Das Ziel dieser retrospektiven Studie war es, die Effektivität eines kürzlich vorgestellten Modells zur parodontalen Risikoanalyse (Lang & Tonetti 2003) bei Patienten mit chronischer Parodontitis während der aktiven parodontalen Therapie und in der Erhaltungstherapie (SPT) zu evaluieren.
47 Patienten, 21 männliche und 26 weibliche (mittleres Alter 49,3 Jahre) mit chronischer Parodontitis (CP) wurden, nachdem sie die antiinfektiöse Therapie und 24 Monate SPT absolviert hatten, in die Studie aufgenommen.
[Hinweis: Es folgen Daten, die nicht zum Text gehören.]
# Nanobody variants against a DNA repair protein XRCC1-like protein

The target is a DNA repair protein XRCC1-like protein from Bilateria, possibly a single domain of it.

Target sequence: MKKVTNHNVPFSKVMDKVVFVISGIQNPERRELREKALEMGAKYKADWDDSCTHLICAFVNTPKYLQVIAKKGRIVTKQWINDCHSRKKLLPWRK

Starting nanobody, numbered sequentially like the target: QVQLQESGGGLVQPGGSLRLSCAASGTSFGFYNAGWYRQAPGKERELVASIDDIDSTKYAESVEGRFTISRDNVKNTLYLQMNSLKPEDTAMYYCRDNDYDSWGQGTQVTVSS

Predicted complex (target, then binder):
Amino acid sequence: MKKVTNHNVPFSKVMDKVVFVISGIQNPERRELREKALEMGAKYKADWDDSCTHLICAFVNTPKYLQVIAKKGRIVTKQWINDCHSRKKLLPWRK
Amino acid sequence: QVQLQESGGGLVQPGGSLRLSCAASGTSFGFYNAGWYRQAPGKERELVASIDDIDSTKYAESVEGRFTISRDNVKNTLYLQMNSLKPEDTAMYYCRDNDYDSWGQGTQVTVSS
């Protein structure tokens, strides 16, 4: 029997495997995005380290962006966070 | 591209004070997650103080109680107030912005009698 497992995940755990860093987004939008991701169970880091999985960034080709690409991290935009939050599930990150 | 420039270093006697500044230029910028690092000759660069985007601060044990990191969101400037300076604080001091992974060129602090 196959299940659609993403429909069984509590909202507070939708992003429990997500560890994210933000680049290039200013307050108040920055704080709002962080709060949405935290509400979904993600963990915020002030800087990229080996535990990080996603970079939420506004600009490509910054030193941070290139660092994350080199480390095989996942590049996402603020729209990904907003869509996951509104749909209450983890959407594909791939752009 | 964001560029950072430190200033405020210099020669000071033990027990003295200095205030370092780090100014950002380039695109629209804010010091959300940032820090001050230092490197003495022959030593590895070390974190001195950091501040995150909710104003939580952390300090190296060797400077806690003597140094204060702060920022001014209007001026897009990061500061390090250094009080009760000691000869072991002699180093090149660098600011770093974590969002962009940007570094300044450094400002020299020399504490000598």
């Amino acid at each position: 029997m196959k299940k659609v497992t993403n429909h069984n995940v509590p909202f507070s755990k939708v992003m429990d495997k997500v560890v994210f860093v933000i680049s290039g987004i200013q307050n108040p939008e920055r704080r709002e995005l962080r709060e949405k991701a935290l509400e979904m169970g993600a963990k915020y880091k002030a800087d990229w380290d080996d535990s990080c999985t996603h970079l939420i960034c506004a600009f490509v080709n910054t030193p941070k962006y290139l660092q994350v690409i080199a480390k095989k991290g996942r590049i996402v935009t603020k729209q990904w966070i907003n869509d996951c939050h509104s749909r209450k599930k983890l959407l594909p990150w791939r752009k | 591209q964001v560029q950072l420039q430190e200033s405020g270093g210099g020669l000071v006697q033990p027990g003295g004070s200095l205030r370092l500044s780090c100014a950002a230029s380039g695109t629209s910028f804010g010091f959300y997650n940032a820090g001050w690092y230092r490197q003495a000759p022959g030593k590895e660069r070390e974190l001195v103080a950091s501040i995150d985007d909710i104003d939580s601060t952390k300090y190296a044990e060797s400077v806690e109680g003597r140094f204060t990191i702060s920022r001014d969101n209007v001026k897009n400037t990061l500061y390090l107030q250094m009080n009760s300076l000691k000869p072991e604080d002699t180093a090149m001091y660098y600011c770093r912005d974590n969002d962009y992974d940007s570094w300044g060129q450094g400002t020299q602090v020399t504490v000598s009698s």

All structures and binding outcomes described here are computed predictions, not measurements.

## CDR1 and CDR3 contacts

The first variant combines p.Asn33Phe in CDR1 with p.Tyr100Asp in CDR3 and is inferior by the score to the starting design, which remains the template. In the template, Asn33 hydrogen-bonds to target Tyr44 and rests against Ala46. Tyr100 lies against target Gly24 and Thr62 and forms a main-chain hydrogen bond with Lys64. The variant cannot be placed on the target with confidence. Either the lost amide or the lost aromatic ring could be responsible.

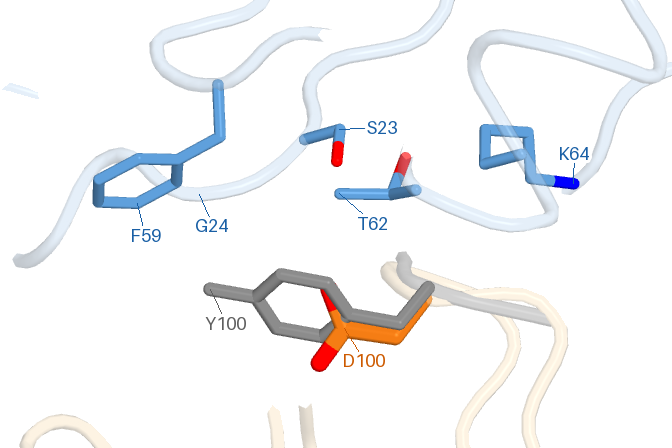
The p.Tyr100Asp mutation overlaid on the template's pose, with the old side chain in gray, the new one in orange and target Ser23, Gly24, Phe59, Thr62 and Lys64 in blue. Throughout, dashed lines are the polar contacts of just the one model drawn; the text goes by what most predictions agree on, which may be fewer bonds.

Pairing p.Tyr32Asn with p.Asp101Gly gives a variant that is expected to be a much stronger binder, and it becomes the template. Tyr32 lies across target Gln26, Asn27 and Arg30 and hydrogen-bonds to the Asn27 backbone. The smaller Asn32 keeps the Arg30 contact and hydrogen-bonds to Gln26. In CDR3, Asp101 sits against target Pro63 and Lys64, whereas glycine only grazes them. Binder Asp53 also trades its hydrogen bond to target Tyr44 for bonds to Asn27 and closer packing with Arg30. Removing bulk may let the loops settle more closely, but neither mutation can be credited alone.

Die klinischen Parameter wurden zu 4 verschiedenen Zeitpunkten erfasst: bei der Eingangsuntersuchung (EU), Abschlussuntersuchung (AU) sowie Recall nach 12 bzw. 24 Monaten (RU12, RU24). Die Parameter waren: Sondierungstiefe (PD), Stellen mit PD>=5mm, klinisches Attachmentlevel (CAL), Sondierungsblutung (BOP) (6 Stellen/Zahn), Zahnverlust (TL), Knochenverlust bezogen auf das Alter (BLA), IL-1 Genotypen, sowie Rauchgewohnheiten. Mundhygieneindizes wie ein modifizierter Plaqueindex (PLI) (4 Stellen/Zahn) und ein Papillenblutungsindex (PBI) wurden ebenso erhoben. Die IL-1 alpha G(+4845)-T und die IL-1 beta C(+3954)-T Polymorphismen wurden aus EDTA-Blutproben durch eine Polymerasekettenreaktion (PCR) analysiert. Die Veränderungen der Parameter über die Zeit wurde durch die Differenzen zwischen EU und AU, AU und RU12 und AU und RU24 bestimmt. Diese Differenzen wurden in Abhängigkeit mit dem IL-1 Faktor durch einen nichtparametrischen Median Test analysiert.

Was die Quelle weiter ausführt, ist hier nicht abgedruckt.